One solution to this problem is to restore degraded or significantly underproductive lands. Although estimates vary, a key study last year published in the Proceedings of the National Academy of Sciences found that somewhere between 600-700 million acres of degraded cropland has been abandoned over the past century, and a huge amount of that land (about four times the size of Texas) could be brought back into production.
4. Renewable Energy—Boom or Bust
Global investment in renewable energy is already approaching global investments in fossil fuels. Could 2012 be the year in which renewable energy investment surpasses fossil fuels?
This depends in part on two issues. First is the effect of the shale gas boom. Abundant, cheap shale gas may make it even more difficult for renewables to break into the market.
Second are government policy decisions, especially in the U.S., China, Germany and India. These will likely determine the scale of future investment in renewable energy. Will countries commit to steady and well-telegraphed renewable policies, as Germany has done successfully over the past few years, or will they cut renewable support under political and fiscal pressures?
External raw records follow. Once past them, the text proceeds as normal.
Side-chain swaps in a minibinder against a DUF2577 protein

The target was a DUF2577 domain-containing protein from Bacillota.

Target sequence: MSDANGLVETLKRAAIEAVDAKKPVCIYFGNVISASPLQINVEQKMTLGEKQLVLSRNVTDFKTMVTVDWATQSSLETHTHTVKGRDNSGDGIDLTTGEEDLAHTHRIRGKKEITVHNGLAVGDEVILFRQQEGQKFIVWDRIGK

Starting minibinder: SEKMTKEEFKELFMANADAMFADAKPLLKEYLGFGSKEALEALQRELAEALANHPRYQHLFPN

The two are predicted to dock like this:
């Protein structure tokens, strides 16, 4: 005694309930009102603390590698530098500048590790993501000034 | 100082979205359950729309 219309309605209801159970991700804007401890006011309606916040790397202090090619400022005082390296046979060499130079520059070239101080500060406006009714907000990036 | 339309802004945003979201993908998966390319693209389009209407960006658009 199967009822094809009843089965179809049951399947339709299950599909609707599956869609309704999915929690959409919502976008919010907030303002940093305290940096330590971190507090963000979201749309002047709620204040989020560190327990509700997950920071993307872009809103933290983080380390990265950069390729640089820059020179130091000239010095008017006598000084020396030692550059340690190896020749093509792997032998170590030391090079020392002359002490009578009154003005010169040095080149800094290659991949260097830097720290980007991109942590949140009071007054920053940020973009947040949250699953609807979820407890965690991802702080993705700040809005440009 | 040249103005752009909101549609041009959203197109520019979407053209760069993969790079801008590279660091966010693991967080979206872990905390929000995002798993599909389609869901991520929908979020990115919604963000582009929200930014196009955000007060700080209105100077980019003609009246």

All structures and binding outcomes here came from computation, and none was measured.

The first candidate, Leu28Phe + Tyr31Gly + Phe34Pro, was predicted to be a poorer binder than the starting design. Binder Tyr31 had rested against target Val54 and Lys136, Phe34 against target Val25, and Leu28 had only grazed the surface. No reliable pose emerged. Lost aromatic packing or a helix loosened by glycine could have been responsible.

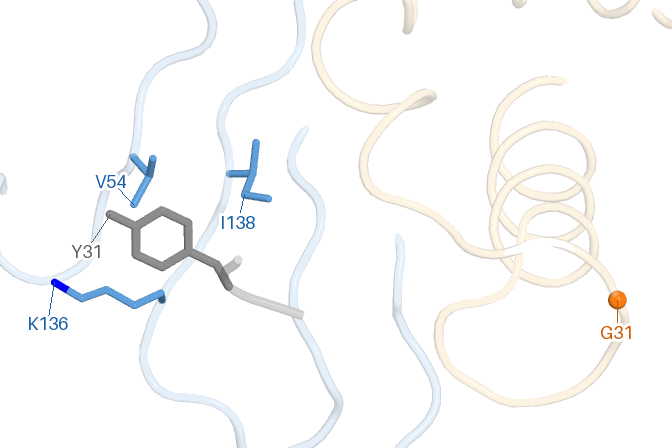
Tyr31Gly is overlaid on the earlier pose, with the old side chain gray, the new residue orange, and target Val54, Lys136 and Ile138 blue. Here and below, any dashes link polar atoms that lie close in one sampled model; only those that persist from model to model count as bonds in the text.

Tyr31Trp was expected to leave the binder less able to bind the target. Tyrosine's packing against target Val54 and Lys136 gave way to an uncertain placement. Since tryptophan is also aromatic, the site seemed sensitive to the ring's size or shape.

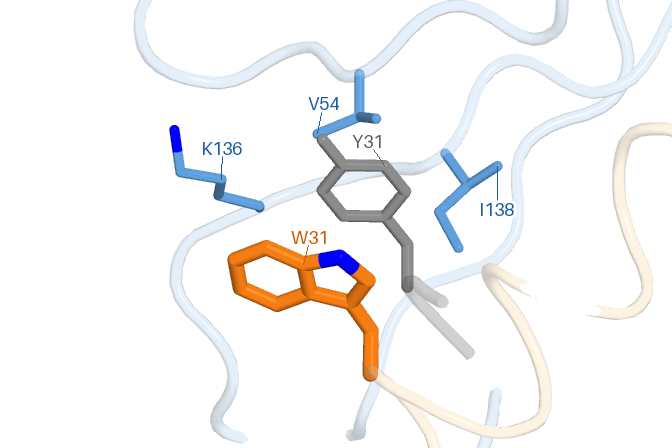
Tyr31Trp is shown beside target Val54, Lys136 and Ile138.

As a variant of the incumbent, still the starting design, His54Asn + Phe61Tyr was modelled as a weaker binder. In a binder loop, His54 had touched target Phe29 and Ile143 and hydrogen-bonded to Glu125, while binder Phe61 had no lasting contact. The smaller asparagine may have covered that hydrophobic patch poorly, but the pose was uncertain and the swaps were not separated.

In June 2012, more than 40,000 people are expected to convene for the Rio+20 Conference in Brazil. This is the fourth historic global environmental summit, following Stockholm in 1972, Rio in 1992, and Johannesburg in 2002. But, with just six months to go, vision for the conference is only now beginning to emerge. I am therefore doubtful that major breakthroughs will emerge from the official process. That said, we may see exciting action emerge from the bottom up—via a subset of governments or from civil society or from the business sector or a combination of them.
For example, we expect to see governments make commitments to energy access, and around water security, food security and governance. If so, we could see some significant developments in Rio.
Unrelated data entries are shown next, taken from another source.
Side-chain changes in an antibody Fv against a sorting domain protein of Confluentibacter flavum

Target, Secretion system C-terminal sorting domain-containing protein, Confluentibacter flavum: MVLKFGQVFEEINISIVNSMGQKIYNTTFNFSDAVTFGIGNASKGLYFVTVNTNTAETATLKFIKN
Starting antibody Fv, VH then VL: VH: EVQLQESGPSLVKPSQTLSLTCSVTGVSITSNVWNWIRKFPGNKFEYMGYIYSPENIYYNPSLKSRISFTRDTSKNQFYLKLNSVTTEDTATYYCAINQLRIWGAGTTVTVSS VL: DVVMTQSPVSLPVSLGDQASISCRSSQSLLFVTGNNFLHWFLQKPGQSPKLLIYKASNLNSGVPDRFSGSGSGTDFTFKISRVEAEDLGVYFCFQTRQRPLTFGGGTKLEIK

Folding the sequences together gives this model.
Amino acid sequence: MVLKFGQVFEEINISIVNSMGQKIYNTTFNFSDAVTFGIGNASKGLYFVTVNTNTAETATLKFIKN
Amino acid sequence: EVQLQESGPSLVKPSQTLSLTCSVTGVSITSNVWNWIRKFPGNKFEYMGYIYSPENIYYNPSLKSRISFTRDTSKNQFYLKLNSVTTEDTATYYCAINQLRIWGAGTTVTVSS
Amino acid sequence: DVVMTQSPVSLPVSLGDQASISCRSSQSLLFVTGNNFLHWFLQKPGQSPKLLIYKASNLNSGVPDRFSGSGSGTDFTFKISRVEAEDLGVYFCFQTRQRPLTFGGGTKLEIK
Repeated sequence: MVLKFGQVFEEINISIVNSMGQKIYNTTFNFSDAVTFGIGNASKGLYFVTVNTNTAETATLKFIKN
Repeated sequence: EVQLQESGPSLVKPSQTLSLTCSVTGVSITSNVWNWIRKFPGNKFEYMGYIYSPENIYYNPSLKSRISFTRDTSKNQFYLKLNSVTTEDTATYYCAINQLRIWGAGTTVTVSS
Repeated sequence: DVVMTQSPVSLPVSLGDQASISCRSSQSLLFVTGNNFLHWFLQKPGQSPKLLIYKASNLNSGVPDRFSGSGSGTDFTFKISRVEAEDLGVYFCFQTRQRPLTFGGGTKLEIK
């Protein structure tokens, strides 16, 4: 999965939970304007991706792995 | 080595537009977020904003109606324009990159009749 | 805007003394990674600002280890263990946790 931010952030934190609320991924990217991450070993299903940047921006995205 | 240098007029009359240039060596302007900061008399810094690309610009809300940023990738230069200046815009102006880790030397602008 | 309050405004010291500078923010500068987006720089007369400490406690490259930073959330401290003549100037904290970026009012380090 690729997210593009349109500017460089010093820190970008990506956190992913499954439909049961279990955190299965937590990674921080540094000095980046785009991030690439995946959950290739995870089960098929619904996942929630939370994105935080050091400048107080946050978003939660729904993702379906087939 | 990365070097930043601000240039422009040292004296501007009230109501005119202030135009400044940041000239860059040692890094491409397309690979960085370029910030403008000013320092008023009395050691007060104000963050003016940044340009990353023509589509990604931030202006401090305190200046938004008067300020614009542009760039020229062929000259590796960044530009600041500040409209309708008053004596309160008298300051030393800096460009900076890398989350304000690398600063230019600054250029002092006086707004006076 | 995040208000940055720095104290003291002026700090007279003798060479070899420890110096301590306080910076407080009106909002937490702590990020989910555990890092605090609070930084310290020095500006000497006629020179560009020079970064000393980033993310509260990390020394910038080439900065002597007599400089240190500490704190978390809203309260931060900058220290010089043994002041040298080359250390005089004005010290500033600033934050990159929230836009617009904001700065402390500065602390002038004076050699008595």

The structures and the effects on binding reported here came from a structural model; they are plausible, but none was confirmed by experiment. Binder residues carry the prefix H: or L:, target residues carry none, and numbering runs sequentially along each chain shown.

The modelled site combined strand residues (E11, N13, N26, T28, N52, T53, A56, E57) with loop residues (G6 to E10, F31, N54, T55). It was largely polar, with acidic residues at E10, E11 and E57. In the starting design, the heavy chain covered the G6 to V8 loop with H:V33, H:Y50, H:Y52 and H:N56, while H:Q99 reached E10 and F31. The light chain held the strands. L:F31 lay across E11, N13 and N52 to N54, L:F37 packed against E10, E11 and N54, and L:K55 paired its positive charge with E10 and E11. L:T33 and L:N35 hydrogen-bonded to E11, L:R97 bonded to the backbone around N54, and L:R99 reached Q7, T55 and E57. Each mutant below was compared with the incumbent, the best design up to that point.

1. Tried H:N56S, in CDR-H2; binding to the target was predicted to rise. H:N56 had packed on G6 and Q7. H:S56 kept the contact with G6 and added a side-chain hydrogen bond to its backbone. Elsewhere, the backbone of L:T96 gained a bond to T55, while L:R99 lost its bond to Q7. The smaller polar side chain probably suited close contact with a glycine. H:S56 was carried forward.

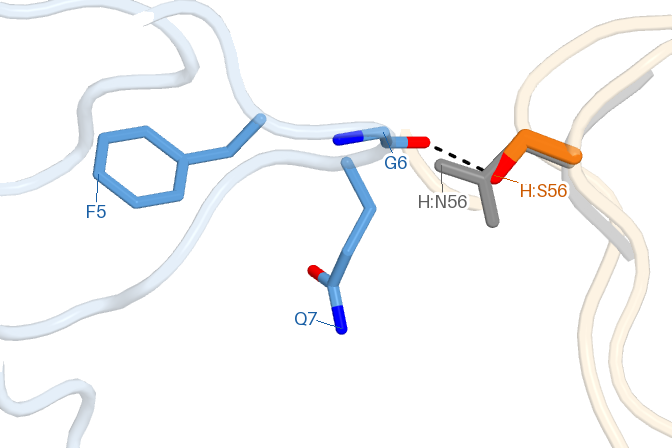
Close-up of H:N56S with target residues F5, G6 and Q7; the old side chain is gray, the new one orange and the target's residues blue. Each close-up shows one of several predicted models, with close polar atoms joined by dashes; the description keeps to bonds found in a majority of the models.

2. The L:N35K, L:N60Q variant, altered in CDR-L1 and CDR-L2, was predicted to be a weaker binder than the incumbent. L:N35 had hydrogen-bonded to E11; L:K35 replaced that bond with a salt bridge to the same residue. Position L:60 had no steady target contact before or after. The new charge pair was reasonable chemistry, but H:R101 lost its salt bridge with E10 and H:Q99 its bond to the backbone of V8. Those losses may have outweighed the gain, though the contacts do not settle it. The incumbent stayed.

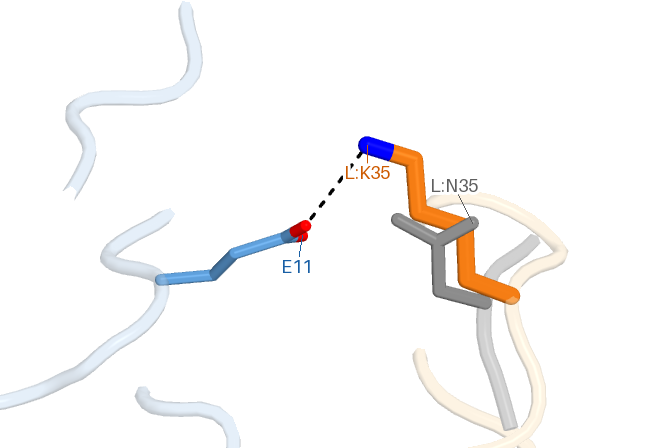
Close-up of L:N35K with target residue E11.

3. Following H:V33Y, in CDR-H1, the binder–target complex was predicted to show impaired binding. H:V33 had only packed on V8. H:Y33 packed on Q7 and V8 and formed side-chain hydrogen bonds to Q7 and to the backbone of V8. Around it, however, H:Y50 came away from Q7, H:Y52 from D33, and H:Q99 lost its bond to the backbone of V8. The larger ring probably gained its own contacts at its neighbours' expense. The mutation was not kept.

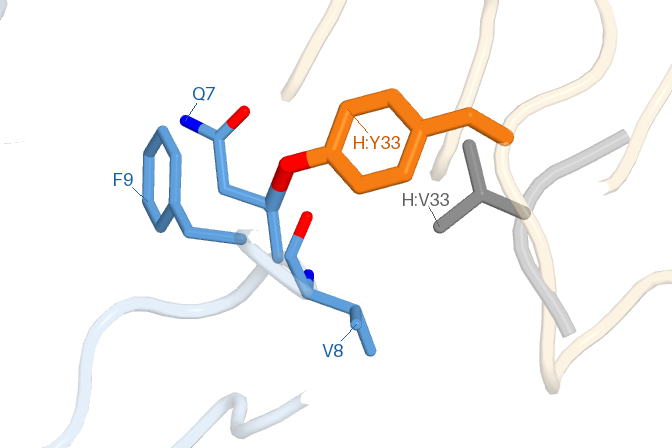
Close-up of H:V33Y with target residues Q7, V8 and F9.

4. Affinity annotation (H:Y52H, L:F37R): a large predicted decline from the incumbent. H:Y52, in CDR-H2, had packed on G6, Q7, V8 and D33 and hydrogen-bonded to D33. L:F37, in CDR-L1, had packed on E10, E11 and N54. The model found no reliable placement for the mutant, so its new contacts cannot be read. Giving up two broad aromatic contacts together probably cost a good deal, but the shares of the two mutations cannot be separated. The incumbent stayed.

When we look to 2012, we see that a movement toward sustainability is underway in many places around the globe. It is collapsing the boundaries between economics and environment, and is re-defining concepts of what constitutes quality of life and national security. We observe it is being driven not just by altruism, but by necessity—long-term business strategies, political calculations, re-valuing natural resources and in many instances survival for many people.